Address by Vice President at the 17th NAM Plenary Meeting (September 18, 2016)
September 18, 2016
Excellency, President Nicolas Maduro
Excellency, President Hassan Rouhani
Distinguished members of the Non-Aligned Movement
Ladies and Gentlemen
I congratulate the Bolivarian Republic of Venezuela for assuming the Chairmanship of the Non-Aligned Movement.
I felicitate His Excellency President Hassan Rouhani for the outstanding leadership that the Islamic Republic of Iran provided to our Movement over the last four years.
The world of today, Excellencies, would certainly appear very different to the leaders who took the initiative to meet in Belgarde in 1961. While the global landscape has changed, the values and principles on which they laid the foundations of our Movement, namely "respect for sovereignty”, "peaceful settlement of disputes” and "international cooperation” – are as relevant today as they were at the time of our first Summit.

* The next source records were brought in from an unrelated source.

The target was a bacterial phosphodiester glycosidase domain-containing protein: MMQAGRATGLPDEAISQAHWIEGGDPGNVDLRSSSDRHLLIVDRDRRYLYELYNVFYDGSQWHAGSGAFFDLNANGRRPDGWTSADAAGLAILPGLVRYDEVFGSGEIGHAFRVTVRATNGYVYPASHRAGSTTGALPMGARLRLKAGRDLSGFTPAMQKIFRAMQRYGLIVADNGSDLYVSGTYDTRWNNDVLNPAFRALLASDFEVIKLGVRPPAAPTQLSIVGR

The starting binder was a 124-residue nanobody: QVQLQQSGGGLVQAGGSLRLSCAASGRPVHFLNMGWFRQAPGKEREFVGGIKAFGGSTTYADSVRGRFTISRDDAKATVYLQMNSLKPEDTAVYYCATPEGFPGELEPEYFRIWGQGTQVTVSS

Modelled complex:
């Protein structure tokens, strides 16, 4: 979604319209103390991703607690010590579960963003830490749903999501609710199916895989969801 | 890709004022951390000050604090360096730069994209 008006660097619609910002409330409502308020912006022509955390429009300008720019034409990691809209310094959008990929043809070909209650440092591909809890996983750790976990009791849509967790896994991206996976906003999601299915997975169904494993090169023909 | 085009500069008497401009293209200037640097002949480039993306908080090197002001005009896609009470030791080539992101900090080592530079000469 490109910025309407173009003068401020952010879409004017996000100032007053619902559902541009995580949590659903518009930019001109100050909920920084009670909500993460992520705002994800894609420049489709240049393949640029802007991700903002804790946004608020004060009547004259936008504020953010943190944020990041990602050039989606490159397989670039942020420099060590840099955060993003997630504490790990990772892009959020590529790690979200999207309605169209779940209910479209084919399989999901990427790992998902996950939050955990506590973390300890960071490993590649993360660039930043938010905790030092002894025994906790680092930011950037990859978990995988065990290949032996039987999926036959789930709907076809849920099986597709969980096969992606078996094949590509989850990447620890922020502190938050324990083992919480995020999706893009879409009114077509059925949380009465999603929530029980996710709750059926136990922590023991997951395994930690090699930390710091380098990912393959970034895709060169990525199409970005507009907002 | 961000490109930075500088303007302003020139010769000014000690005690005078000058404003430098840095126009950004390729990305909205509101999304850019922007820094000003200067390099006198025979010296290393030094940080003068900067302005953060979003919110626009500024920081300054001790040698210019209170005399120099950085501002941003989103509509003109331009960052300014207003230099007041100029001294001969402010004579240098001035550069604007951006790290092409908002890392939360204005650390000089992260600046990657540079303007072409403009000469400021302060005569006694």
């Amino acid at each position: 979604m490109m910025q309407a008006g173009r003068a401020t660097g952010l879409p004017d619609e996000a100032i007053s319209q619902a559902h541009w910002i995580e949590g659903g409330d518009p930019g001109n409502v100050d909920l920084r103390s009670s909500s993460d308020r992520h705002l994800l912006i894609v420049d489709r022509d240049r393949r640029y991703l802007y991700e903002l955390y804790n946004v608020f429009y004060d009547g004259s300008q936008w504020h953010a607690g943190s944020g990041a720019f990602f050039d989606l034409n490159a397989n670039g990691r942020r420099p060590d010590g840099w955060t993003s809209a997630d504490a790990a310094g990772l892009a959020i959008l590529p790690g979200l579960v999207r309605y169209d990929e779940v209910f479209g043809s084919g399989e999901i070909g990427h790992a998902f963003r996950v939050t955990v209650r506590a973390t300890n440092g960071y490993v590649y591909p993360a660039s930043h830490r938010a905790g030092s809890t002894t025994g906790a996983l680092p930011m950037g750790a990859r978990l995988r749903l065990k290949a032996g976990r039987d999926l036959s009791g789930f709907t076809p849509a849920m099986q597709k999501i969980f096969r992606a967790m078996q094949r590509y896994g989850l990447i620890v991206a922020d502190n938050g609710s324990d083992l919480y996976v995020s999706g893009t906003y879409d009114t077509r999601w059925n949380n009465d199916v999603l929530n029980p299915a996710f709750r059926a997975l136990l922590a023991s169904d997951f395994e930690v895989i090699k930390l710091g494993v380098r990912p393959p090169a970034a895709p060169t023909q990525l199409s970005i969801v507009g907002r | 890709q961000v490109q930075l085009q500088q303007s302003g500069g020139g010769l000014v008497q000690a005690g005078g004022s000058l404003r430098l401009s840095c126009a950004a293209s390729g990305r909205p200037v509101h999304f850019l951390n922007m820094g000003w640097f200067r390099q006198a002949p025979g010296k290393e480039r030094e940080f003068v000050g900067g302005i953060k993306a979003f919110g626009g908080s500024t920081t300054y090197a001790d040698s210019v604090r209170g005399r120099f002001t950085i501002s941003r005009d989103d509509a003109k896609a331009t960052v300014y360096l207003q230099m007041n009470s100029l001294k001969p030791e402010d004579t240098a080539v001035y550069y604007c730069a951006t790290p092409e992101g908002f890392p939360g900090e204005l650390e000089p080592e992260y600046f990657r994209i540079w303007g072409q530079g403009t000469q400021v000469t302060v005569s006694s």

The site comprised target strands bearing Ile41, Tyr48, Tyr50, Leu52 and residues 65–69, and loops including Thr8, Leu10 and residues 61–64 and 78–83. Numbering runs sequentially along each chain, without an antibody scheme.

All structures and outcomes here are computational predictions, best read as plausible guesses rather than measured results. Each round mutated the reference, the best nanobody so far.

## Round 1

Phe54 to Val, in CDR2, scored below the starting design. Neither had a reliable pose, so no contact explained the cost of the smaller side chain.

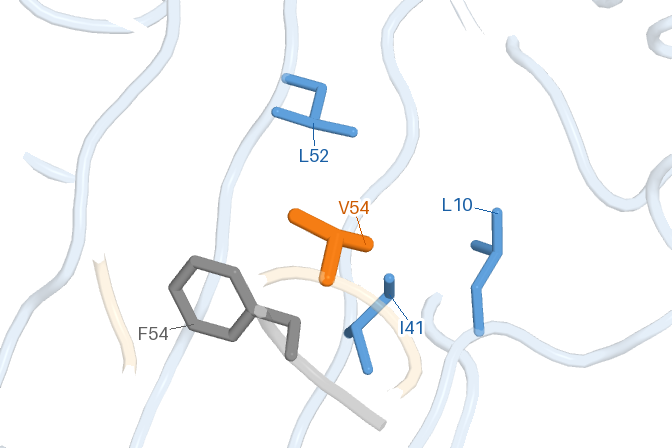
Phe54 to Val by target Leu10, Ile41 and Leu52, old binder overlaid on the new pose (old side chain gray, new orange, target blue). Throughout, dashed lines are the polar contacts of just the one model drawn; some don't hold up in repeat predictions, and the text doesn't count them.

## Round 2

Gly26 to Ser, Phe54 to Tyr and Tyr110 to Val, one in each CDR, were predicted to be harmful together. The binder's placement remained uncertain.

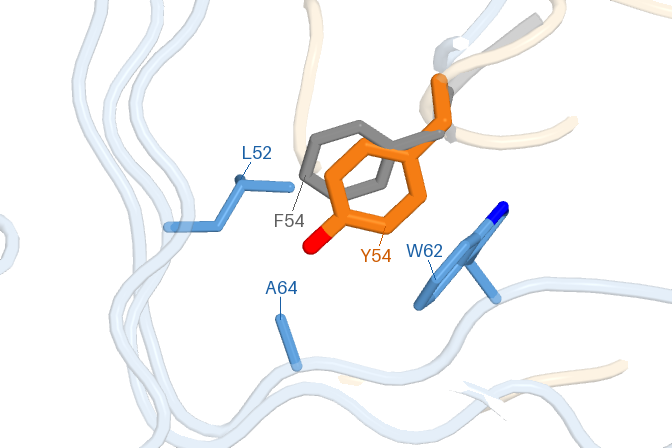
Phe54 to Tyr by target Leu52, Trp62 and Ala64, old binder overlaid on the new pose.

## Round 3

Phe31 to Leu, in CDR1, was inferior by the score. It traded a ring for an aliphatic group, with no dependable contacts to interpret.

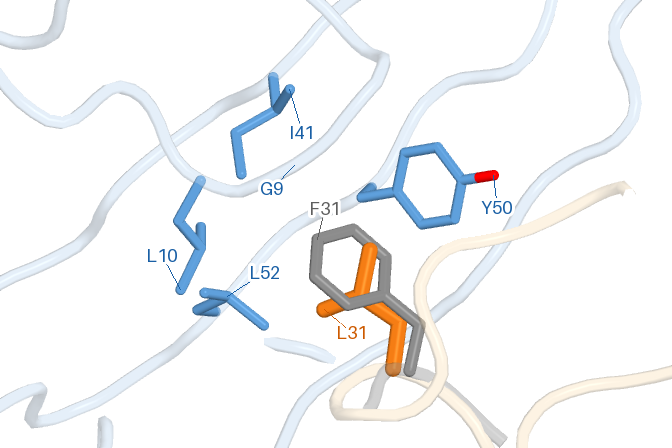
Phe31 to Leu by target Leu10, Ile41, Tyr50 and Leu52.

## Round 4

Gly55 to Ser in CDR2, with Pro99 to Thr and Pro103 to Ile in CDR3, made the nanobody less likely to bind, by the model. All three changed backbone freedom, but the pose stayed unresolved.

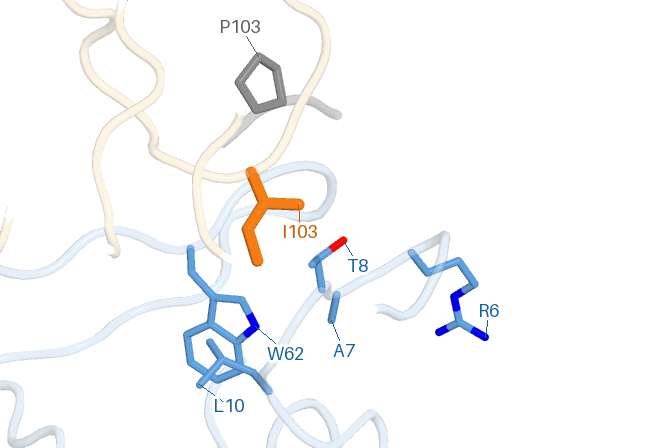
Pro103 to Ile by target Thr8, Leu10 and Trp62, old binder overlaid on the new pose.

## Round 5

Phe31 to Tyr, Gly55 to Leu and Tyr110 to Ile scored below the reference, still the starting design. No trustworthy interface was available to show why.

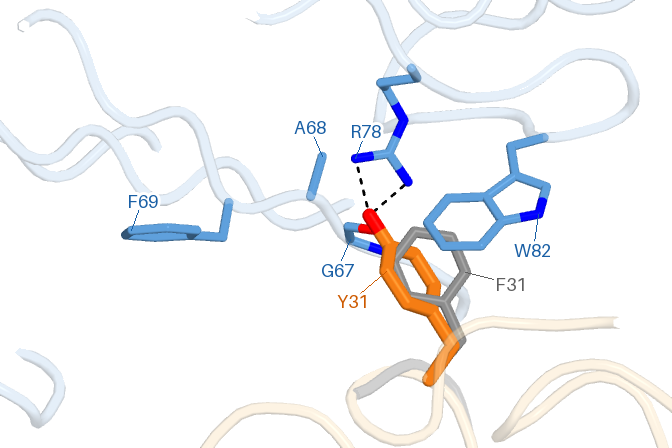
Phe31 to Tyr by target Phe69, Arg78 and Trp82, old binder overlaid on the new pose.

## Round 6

Our theme for the next three years – "Peace, Sovereignty and Solidarity for Development” – is in congruence with our founding principles and I congratulate you, Mr. Chairman, for shouldering the responsibility to carry it forward in this Summit.
We do believe that cooperation, and Development Cooperation, is an essential means of promoting and developing international solidarity, of putting a human face on the impact of economic globalization. This becomes all the more important in the light of the adoption of the Sustainable Development Goals in the Agenda 2030 which, if implemented successfully, will transform the lives of all our citizens. It would be a reaffirmation of our commitment as a Movement to ensure the dignity and development of all humankind.

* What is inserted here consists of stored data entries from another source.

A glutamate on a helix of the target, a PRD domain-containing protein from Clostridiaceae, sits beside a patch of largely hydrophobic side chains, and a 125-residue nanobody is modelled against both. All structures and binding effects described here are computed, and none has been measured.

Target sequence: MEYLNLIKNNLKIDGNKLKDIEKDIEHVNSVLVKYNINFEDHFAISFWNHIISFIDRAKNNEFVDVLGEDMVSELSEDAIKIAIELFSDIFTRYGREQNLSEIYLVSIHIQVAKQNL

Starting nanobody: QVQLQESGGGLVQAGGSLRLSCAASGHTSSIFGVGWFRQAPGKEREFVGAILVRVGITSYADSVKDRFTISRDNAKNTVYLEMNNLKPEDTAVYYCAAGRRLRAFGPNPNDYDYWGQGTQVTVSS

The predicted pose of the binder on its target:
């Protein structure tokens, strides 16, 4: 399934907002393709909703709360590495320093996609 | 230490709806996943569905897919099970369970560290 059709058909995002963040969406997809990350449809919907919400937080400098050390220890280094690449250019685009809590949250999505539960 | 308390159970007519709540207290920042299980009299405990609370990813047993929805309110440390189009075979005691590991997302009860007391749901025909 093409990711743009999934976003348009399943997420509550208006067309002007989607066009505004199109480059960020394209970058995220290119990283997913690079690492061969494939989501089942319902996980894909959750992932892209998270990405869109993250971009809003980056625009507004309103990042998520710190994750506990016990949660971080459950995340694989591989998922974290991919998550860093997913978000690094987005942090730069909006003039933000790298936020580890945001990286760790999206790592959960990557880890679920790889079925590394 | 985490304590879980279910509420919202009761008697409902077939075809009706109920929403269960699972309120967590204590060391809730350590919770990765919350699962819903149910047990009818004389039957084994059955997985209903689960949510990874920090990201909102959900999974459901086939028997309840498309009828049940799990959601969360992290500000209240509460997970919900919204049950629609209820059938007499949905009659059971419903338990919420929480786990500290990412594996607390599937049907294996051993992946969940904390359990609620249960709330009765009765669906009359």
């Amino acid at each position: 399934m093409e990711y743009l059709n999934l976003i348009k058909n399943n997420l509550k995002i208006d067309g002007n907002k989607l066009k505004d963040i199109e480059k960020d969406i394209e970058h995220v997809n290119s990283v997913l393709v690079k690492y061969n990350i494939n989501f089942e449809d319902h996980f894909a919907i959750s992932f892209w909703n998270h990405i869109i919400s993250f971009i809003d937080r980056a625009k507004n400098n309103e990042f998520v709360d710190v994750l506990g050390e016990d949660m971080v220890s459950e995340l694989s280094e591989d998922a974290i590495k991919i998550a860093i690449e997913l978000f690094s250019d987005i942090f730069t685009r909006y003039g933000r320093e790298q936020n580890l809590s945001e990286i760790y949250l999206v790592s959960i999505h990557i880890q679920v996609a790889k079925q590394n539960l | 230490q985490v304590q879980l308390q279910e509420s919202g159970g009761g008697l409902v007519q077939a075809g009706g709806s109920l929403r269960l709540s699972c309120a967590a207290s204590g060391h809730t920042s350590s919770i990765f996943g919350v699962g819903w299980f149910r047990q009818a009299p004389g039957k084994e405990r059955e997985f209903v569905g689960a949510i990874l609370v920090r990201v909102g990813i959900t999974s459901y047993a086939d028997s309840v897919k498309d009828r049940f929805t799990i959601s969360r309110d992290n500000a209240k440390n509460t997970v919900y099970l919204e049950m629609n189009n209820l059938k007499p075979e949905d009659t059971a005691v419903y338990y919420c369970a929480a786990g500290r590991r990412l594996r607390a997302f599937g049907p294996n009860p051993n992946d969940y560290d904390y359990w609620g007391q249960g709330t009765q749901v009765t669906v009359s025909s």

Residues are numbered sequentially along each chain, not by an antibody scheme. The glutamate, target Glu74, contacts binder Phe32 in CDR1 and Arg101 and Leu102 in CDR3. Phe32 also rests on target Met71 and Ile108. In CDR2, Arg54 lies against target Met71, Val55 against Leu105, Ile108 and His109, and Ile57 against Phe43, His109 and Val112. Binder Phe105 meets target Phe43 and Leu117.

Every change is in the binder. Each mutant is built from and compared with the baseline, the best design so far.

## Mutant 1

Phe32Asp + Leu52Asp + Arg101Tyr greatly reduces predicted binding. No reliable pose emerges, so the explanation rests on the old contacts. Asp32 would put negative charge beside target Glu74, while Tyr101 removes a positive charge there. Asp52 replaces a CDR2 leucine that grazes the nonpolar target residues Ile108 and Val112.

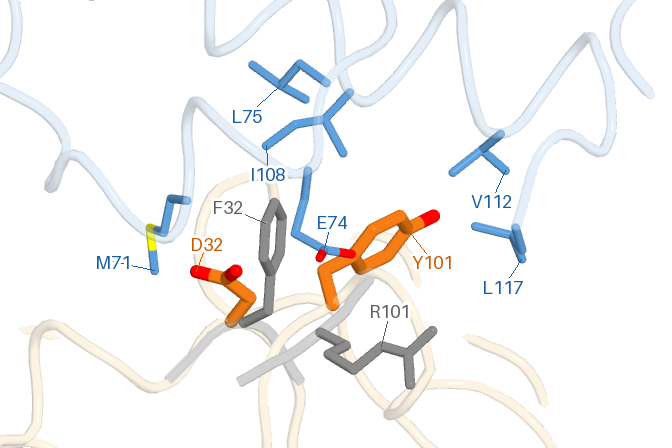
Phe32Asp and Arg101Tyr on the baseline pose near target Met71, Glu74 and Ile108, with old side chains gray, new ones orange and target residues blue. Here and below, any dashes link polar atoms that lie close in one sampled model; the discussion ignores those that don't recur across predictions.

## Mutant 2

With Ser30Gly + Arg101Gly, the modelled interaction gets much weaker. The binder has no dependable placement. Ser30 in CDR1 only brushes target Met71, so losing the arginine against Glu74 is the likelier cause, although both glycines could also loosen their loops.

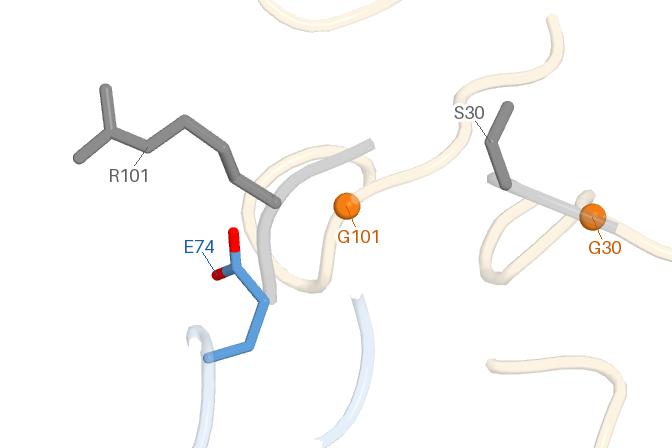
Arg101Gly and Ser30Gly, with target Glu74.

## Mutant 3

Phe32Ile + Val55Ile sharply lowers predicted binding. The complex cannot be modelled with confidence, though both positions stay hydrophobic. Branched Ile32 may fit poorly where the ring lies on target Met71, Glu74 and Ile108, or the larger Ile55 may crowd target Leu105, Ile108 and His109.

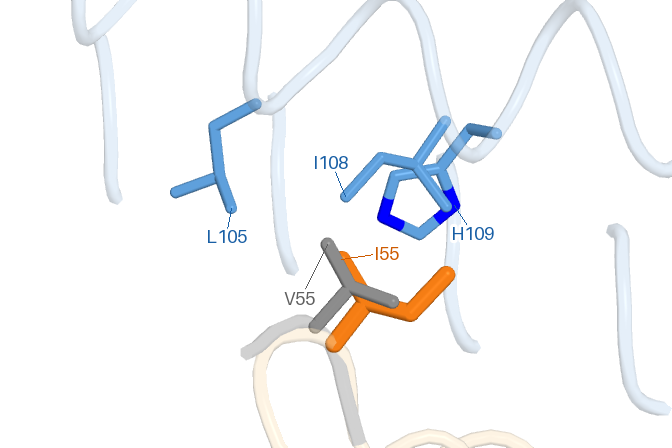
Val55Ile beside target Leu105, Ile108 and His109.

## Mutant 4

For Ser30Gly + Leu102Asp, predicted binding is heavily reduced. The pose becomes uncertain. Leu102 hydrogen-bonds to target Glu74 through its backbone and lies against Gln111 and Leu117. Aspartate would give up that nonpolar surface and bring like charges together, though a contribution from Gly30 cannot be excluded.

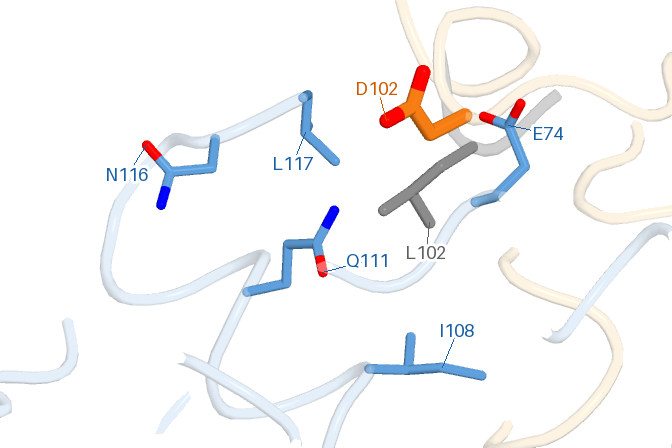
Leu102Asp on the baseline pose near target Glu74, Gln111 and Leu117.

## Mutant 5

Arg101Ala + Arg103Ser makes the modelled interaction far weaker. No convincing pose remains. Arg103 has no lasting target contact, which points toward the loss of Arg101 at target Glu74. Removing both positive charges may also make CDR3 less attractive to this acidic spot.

As a Movement that has stood steadfastly in the forefront by highlighting global economic issues that affect the developing world,we must ensure wholehearted and holistic implementation of the SDGs and remain attentive to any effort to modify or distort Agenda 2030 by laying overemphasis on particular SDGs over others, or by trying to create a standard of measurement that could be intrusive and has no relationship to national contexts.
Sustainable development, Excellency, is both the bedrock and the highest aspiration of our efforts; hence the importance of solidarity that this Movement attaches to achieving it.This is epitomised in the theme of the Summit – Solidarity for Development.

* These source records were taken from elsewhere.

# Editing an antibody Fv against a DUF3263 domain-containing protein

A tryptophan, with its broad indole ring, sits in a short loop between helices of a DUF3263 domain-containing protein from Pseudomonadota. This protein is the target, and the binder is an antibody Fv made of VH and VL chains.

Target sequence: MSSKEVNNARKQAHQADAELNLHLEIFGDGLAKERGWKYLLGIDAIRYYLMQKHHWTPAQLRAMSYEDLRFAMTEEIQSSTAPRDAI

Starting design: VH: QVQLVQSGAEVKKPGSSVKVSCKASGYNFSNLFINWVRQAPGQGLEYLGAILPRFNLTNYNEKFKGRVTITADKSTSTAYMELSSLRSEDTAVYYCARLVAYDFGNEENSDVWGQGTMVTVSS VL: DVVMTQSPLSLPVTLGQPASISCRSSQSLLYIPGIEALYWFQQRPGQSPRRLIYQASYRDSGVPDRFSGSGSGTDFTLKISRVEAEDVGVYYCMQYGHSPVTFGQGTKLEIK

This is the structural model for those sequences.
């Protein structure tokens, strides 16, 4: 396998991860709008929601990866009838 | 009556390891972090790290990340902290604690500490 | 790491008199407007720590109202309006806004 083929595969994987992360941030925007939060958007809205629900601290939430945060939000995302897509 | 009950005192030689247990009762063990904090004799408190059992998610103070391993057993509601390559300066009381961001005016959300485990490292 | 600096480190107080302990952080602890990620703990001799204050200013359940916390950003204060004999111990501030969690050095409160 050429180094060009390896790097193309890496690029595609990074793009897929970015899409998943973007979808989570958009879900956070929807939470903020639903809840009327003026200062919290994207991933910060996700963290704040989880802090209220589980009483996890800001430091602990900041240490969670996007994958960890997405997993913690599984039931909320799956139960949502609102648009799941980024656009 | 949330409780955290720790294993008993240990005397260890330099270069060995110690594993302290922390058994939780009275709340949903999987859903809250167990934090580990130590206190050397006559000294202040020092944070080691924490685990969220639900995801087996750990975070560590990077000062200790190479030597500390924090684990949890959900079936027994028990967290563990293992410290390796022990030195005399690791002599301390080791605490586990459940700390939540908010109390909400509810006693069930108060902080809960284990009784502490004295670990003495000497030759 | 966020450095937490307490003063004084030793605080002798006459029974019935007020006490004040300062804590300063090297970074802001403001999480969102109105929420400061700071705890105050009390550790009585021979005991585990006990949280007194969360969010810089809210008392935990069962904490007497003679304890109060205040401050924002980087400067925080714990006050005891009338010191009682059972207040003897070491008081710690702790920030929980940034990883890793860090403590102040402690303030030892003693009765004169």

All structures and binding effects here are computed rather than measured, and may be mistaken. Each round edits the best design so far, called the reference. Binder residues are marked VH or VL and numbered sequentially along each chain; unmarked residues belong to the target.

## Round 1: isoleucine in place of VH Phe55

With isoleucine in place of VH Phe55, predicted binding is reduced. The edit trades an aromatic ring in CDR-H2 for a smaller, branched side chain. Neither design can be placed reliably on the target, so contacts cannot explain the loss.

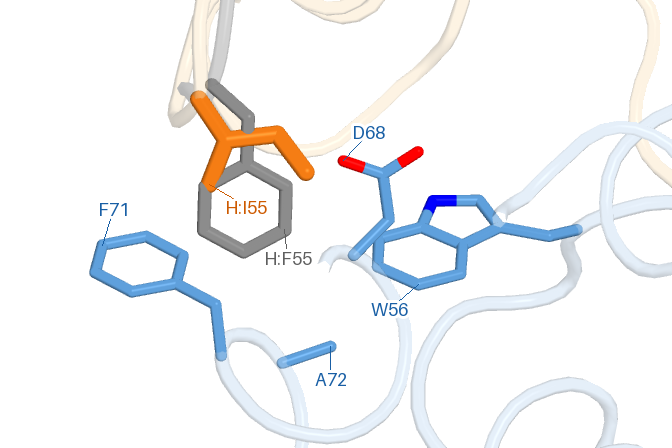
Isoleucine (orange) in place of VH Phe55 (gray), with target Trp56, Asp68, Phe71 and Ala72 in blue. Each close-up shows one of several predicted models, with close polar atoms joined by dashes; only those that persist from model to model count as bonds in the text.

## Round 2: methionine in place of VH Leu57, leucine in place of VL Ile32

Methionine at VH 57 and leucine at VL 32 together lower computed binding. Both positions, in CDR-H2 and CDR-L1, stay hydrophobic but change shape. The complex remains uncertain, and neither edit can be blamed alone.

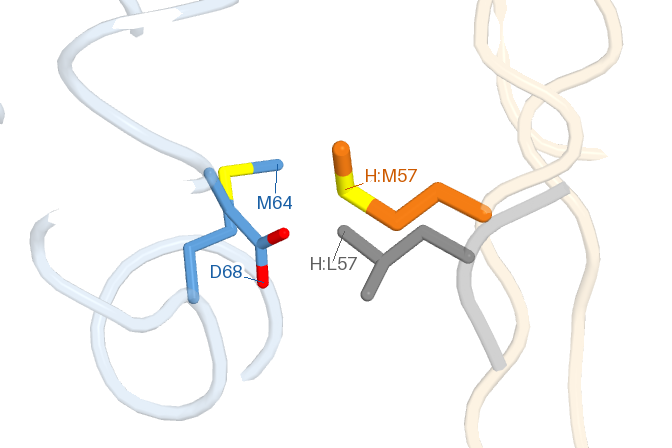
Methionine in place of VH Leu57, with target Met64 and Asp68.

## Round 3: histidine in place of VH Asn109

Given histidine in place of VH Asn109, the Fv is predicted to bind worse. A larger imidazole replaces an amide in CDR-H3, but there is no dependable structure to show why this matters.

The other two elements of our triad of objectives – Peace and Sovereignty – are a pre-requisite for development. A peaceful global environment is essential for development and for development cooperation; such cooperation must be undertaken in exercise of the sovereign will of each member of the community of nations. The interdependence of the three is thus evident and essential. The impediments to each must also be discerned clearly.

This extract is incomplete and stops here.